Source records:
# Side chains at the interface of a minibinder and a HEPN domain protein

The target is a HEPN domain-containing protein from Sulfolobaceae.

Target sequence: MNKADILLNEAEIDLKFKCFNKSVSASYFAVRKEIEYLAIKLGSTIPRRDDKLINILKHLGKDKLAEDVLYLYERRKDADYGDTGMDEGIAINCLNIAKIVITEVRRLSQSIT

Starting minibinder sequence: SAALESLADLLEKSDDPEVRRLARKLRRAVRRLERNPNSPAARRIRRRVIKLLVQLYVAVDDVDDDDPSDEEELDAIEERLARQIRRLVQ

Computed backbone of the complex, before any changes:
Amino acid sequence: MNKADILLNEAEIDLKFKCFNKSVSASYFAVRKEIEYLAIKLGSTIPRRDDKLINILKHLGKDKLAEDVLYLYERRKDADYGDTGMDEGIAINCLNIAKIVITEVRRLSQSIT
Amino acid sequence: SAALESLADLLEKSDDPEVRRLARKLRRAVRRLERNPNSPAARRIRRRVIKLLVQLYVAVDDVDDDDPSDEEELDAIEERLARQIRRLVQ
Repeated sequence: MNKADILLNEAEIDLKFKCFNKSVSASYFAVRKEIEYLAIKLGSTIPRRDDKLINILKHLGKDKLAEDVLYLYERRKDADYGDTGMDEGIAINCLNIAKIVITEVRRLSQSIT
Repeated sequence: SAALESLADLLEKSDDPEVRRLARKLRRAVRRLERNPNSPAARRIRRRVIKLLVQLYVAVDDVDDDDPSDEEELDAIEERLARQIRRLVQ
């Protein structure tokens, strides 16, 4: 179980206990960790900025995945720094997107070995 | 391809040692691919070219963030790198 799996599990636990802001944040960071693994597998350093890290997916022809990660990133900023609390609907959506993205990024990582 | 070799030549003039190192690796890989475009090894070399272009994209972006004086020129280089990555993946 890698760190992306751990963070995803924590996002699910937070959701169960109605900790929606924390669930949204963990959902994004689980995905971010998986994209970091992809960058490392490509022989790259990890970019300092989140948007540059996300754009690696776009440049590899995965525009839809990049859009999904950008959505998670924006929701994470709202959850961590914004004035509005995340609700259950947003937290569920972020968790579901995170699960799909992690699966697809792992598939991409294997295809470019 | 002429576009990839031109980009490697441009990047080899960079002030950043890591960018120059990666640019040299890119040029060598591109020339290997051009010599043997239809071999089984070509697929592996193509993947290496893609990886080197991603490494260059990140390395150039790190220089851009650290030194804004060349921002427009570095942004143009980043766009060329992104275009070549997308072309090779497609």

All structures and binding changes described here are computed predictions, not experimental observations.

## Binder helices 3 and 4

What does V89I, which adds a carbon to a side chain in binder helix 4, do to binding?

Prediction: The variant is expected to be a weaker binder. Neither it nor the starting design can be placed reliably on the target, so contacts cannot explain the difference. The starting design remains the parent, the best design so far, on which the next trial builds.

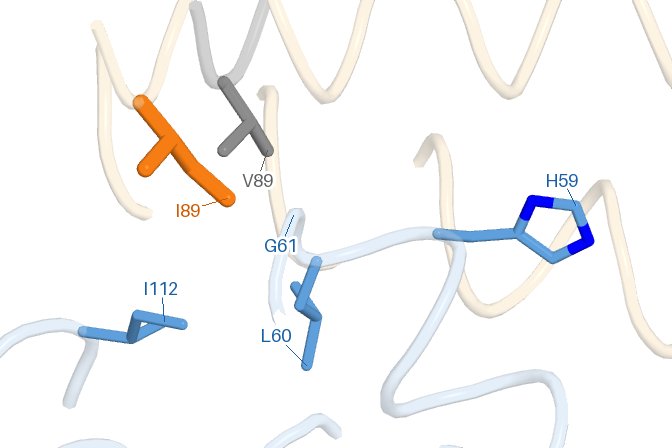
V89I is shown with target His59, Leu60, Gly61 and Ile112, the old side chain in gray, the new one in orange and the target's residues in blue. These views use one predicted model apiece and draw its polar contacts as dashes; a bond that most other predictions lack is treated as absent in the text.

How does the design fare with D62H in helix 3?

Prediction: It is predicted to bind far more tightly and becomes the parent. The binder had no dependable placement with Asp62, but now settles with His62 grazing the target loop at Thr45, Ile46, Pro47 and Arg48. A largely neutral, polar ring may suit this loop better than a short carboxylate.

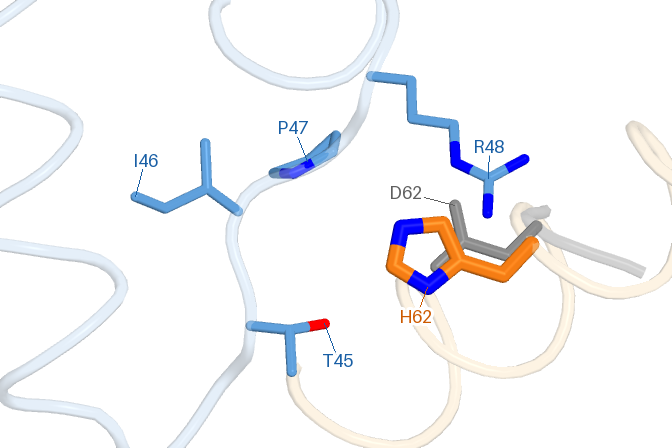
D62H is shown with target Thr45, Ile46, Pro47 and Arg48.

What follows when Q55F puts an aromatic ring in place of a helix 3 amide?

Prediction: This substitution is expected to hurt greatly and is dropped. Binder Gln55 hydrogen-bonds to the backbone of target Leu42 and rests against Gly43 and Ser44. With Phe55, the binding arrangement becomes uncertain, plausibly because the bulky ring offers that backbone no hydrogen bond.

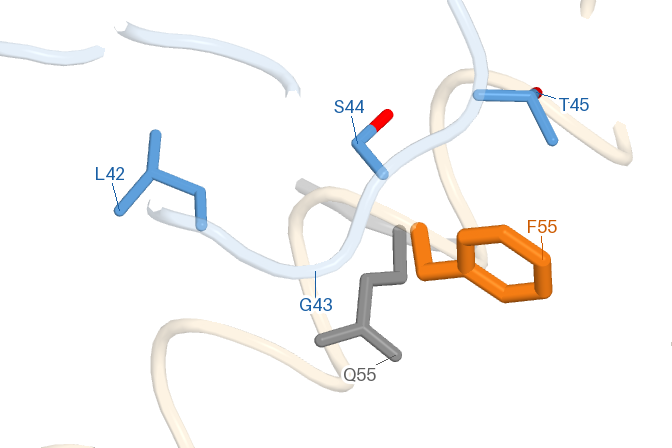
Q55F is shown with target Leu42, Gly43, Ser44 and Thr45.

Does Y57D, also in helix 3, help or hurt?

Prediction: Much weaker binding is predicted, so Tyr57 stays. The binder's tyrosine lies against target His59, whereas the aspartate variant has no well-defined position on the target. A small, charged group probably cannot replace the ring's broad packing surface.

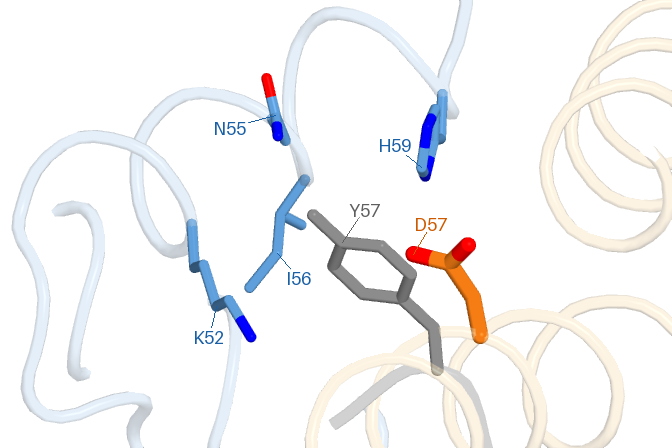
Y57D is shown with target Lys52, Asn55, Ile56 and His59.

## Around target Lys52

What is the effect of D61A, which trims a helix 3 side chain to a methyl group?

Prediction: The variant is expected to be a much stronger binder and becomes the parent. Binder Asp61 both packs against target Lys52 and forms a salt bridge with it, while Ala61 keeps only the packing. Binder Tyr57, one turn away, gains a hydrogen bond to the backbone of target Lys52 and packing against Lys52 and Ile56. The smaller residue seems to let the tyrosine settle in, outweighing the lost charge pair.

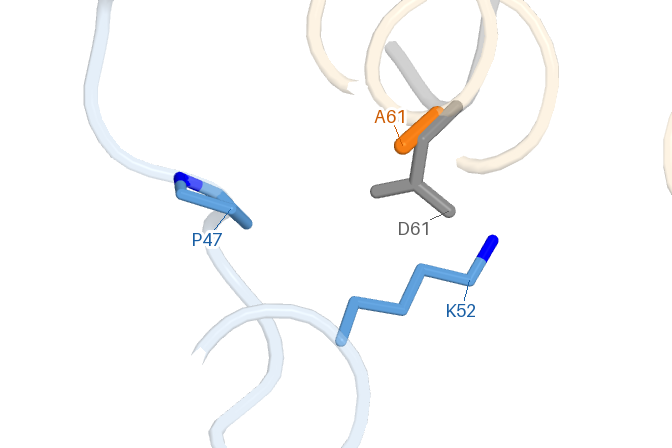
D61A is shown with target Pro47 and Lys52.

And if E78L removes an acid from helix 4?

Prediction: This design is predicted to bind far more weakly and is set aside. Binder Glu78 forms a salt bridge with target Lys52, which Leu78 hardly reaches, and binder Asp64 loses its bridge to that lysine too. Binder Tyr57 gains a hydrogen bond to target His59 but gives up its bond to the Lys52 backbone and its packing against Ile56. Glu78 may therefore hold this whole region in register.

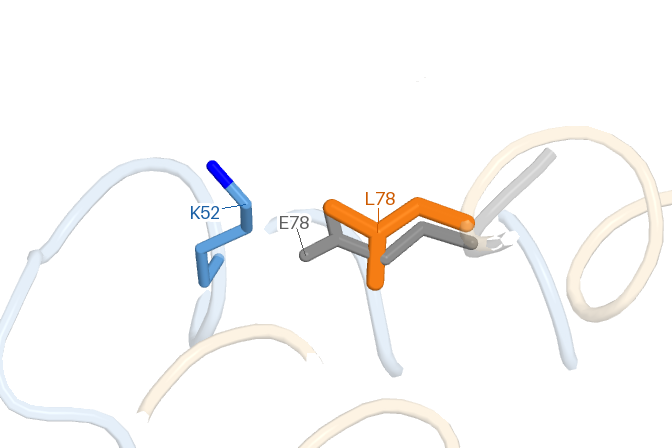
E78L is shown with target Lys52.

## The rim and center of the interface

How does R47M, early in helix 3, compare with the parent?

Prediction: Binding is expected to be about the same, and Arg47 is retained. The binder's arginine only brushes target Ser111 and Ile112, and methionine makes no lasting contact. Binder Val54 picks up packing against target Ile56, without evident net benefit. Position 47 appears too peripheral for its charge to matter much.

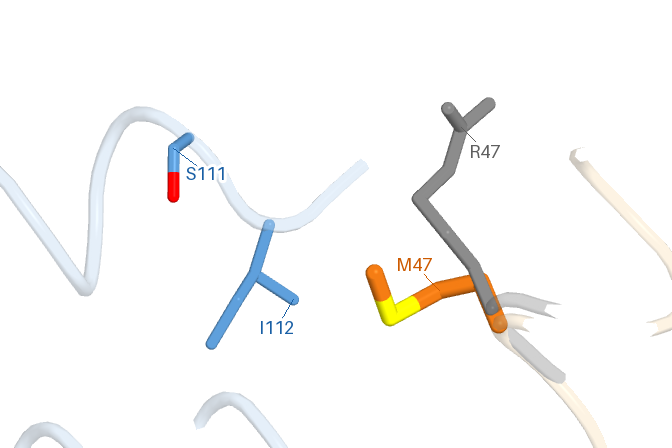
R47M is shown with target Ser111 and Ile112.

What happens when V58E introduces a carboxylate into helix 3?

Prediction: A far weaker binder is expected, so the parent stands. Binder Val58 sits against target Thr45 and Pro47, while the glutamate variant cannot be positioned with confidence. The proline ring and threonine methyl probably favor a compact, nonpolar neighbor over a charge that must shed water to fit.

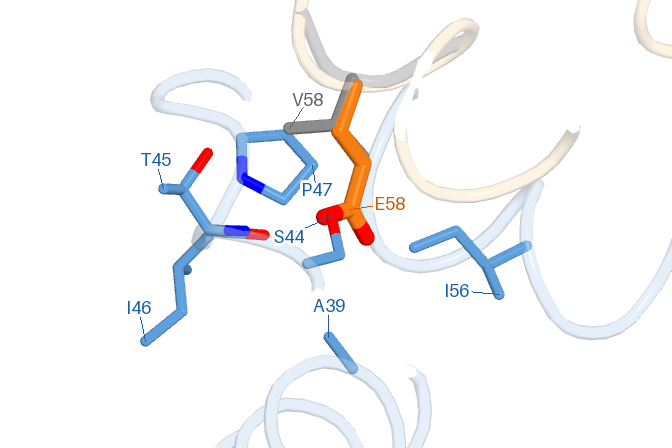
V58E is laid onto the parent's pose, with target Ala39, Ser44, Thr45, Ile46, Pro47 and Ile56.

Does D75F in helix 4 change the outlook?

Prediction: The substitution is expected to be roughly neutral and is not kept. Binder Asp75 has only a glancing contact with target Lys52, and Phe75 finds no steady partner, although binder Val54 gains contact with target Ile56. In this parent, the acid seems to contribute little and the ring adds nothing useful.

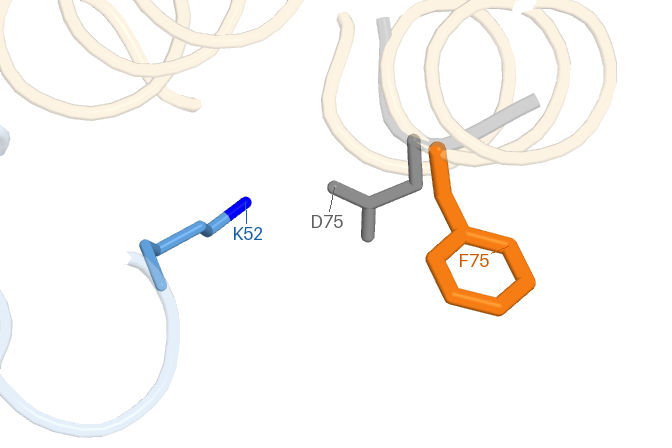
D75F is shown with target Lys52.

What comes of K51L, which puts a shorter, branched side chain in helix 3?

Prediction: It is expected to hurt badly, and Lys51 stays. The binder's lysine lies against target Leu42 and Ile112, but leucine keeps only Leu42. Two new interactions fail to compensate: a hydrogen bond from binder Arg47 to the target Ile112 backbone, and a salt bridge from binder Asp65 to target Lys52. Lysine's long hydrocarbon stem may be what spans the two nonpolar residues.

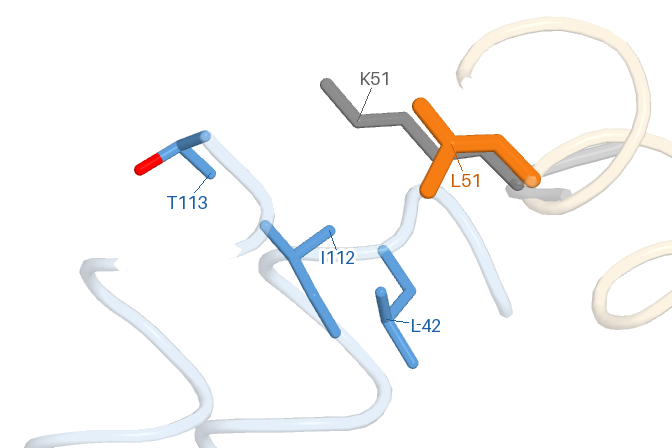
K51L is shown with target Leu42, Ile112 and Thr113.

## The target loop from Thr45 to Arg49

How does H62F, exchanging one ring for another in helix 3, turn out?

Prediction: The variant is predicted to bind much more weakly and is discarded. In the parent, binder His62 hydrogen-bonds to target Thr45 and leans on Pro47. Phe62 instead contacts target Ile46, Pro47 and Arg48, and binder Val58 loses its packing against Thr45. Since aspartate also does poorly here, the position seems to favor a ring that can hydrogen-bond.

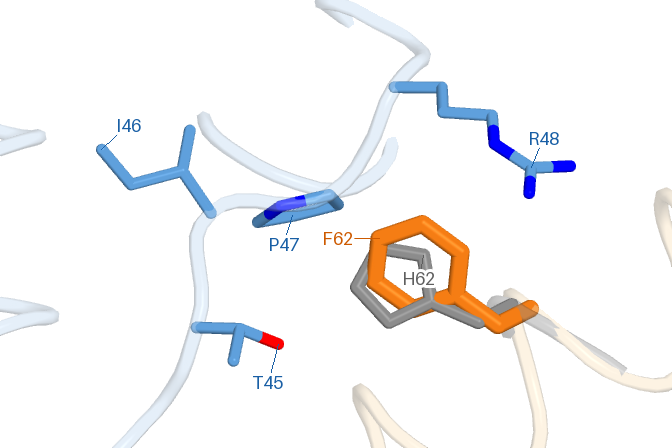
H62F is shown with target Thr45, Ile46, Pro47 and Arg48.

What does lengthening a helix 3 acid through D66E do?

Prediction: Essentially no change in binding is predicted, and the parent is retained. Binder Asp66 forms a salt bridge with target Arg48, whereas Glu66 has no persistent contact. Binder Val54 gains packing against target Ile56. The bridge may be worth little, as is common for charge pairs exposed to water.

Task to carry out:
Transcribe the lines above exactly, setting aside any picture among them.

Output for this exercise:
# Side chains at the interface of a minibinder and a HEPN domain protein

The target is a HEPN domain-containing protein from Sulfolobaceae.

Target sequence: MNKADILLNEAEIDLKFKCFNKSVSASYFAVRKEIEYLAIKLGSTIPRRDDKLINILKHLGKDKLAEDVLYLYERRKDADYGDTGMDEGIAINCLNIAKIVITEVRRLSQSIT

Starting minibinder sequence: SAALESLADLLEKSDDPEVRRLARKLRRAVRRLERNPNSPAARRIRRRVIKLLVQLYVAVDDVDDDDPSDEEELDAIEERLARQIRRLVQ

Computed backbone of the complex, before any changes:
Amino acid sequence: MNKADILLNEAEIDLKFKCFNKSVSASYFAVRKEIEYLAIKLGSTIPRRDDKLINILKHLGKDKLAEDVLYLYERRKDADYGDTGMDEGIAINCLNIAKIVITEVRRLSQSIT
Amino acid sequence: SAALESLADLLEKSDDPEVRRLARKLRRAVRRLERNPNSPAARRIRRRVIKLLVQLYVAVDDVDDDDPSDEEELDAIEERLARQIRRLVQ
Repeated sequence: MNKADILLNEAEIDLKFKCFNKSVSASYFAVRKEIEYLAIKLGSTIPRRDDKLINILKHLGKDKLAEDVLYLYERRKDADYGDTGMDEGIAINCLNIAKIVITEVRRLSQSIT
Repeated sequence: SAALESLADLLEKSDDPEVRRLARKLRRAVRRLERNPNSPAARRIRRRVIKLLVQLYVAVDDVDDDDPSDEEELDAIEERLARQIRRLVQ
């Protein structure tokens, strides 16, 4: 179980206990960790900025995945720094997107070995 | 391809040692691919070219963030790198 799996599990636990802001944040960071693994597998350093890290997916022809990660990133900023609390609907959506993205990024990582 | 070799030549003039190192690796890989475009090894070399272009994209972006004086020129280089990555993946 890698760190992306751990963070995803924590996002699910937070959701169960109605900790929606924390669930949204963990959902994004689980995905971010998986994209970091992809960058490392490509022989790259990890970019300092989140948007540059996300754009690696776009440049590899995965525009839809990049859009999904950008959505998670924006929701994470709202959850961590914004004035509005995340609700259950947003937290569920972020968790579901995170699960799909992690699966697809792992598939991409294997295809470019 | 002429576009990839031109980009490697441009990047080899960079002030950043890591960018120059990666640019040299890119040029060598591109020339290997051009010599043997239809071999089984070509697929592996193509993947290496893609990886080197991603490494260059990140390395150039790190220089851009650290030194804004060349921002427009570095942004143009980043766009060329992104275009070549997308072309090779497609």

All structures and binding changes described here are computed predictions, not experimental observations.

## Binder helices 3 and 4

What does V89I, which adds a carbon to a side chain in binder helix 4, do to binding?

Prediction: The variant is expected to be a weaker binder. Neither it nor the starting design can be placed reliably on the target, so contacts cannot explain the difference. The starting design remains the parent, the best design so far, on which the next trial builds.

V89I is shown with target His59, Leu60, Gly61 and Ile112, the old side chain in gray, the new one in orange and the target's residues in blue. These views use one predicted model apiece and draw its polar contacts as dashes; a bond that most other predictions lack is treated as absent in the text.

How does the design fare with D62H in helix 3?

Prediction: It is predicted to bind far more tightly and becomes the parent. The binder had no dependable placement with Asp62, but now settles with His62 grazing the target loop at Thr45, Ile46, Pro47 and Arg48. A largely neutral, polar ring may suit this loop better than a short carboxylate.

D62H is shown with target Thr45, Ile46, Pro47 and Arg48.

What follows when Q55F puts an aromatic ring in place of a helix 3 amide?

Prediction: This substitution is expected to hurt greatly and is dropped. Binder Gln55 hydrogen-bonds to the backbone of target Leu42 and rests against Gly43 and Ser44. With Phe55, the binding arrangement becomes uncertain, plausibly because the bulky ring offers that backbone no hydrogen bond.

Q55F is shown with target Leu42, Gly43, Ser44 and Thr45.

Does Y57D, also in helix 3, help or hurt?

Prediction: Much weaker binding is predicted, so Tyr57 stays. The binder's tyrosine lies against target His59, whereas the aspartate variant has no well-defined position on the target. A small, charged group probably cannot replace the ring's broad packing surface.

Y57D is shown with target Lys52, Asn55, Ile56 and His59.

## Around target Lys52

What is the effect of D61A, which trims a helix 3 side chain to a methyl group?

Prediction: The variant is expected to be a much stronger binder and becomes the parent. Binder Asp61 both packs against target Lys52 and forms a salt bridge with it, while Ala61 keeps only the packing. Binder Tyr57, one turn away, gains a hydrogen bond to the backbone of target Lys52 and packing against Lys52 and Ile56. The smaller residue seems to let the tyrosine settle in, outweighing the lost charge pair.

D61A is shown with target Pro47 and Lys52.

And if E78L removes an acid from helix 4?

Prediction: This design is predicted to bind far more weakly and is set aside. Binder Glu78 forms a salt bridge with target Lys52, which Leu78 hardly reaches, and binder Asp64 loses its bridge to that lysine too. Binder Tyr57 gains a hydrogen bond to target His59 but gives up its bond to the Lys52 backbone and its packing against Ile56. Glu78 may therefore hold this whole region in register.

E78L is shown with target Lys52.

## The rim and center of the interface

How does R47M, early in helix 3, compare with the parent?

Prediction: Binding is expected to be about the same, and Arg47 is retained. The binder's arginine only brushes target Ser111 and Ile112, and methionine makes no lasting contact. Binder Val54 picks up packing against target Ile56, without evident net benefit. Position 47 appears too peripheral for its charge to matter much.

R47M is shown with target Ser111 and Ile112.

What happens when V58E introduces a carboxylate into helix 3?

Prediction: A far weaker binder is expected, so the parent stands. Binder Val58 sits against target Thr45 and Pro47, while the glutamate variant cannot be positioned with confidence. The proline ring and threonine methyl probably favor a compact, nonpolar neighbor over a charge that must shed water to fit.

V58E is laid onto the parent's pose, with target Ala39, Ser44, Thr45, Ile46, Pro47 and Ile56.

Does D75F in helix 4 change the outlook?

Prediction: The substitution is expected to be roughly neutral and is not kept. Binder Asp75 has only a glancing contact with target Lys52, and Phe75 finds no steady partner, although binder Val54 gains contact with target Ile56. In this parent, the acid seems to contribute little and the ring adds nothing useful.

D75F is shown with target Lys52.

What comes of K51L, which puts a shorter, branched side chain in helix 3?

Prediction: It is expected to hurt badly, and Lys51 stays. The binder's lysine lies against target Leu42 and Ile112, but leucine keeps only Leu42. Two new interactions fail to compensate: a hydrogen bond from binder Arg47 to the target Ile112 backbone, and a salt bridge from binder Asp65 to target Lys52. Lysine's long hydrocarbon stem may be what spans the two nonpolar residues.

K51L is shown with target Leu42, Ile112 and Thr113.

## The target loop from Thr45 to Arg49

How does H62F, exchanging one ring for another in helix 3, turn out?

Prediction: The variant is predicted to bind much more weakly and is discarded. In the parent, binder His62 hydrogen-bonds to target Thr45 and leans on Pro47. Phe62 instead contacts target Ile46, Pro47 and Arg48, and binder Val58 loses its packing against Thr45. Since aspartate also does poorly here, the position seems to favor a ring that can hydrogen-bond.

H62F is shown with target Thr45, Ile46, Pro47 and Arg48.

What does lengthening a helix 3 acid through D66E do?

Prediction: Essentially no change in binding is predicted, and the parent is retained. Binder Asp66 forms a salt bridge with target Arg48, whereas Glu66 has no persistent contact. Binder Val54 gains packing against target Ile56. The bridge may be worth little, as is common for charge pairs exposed to water.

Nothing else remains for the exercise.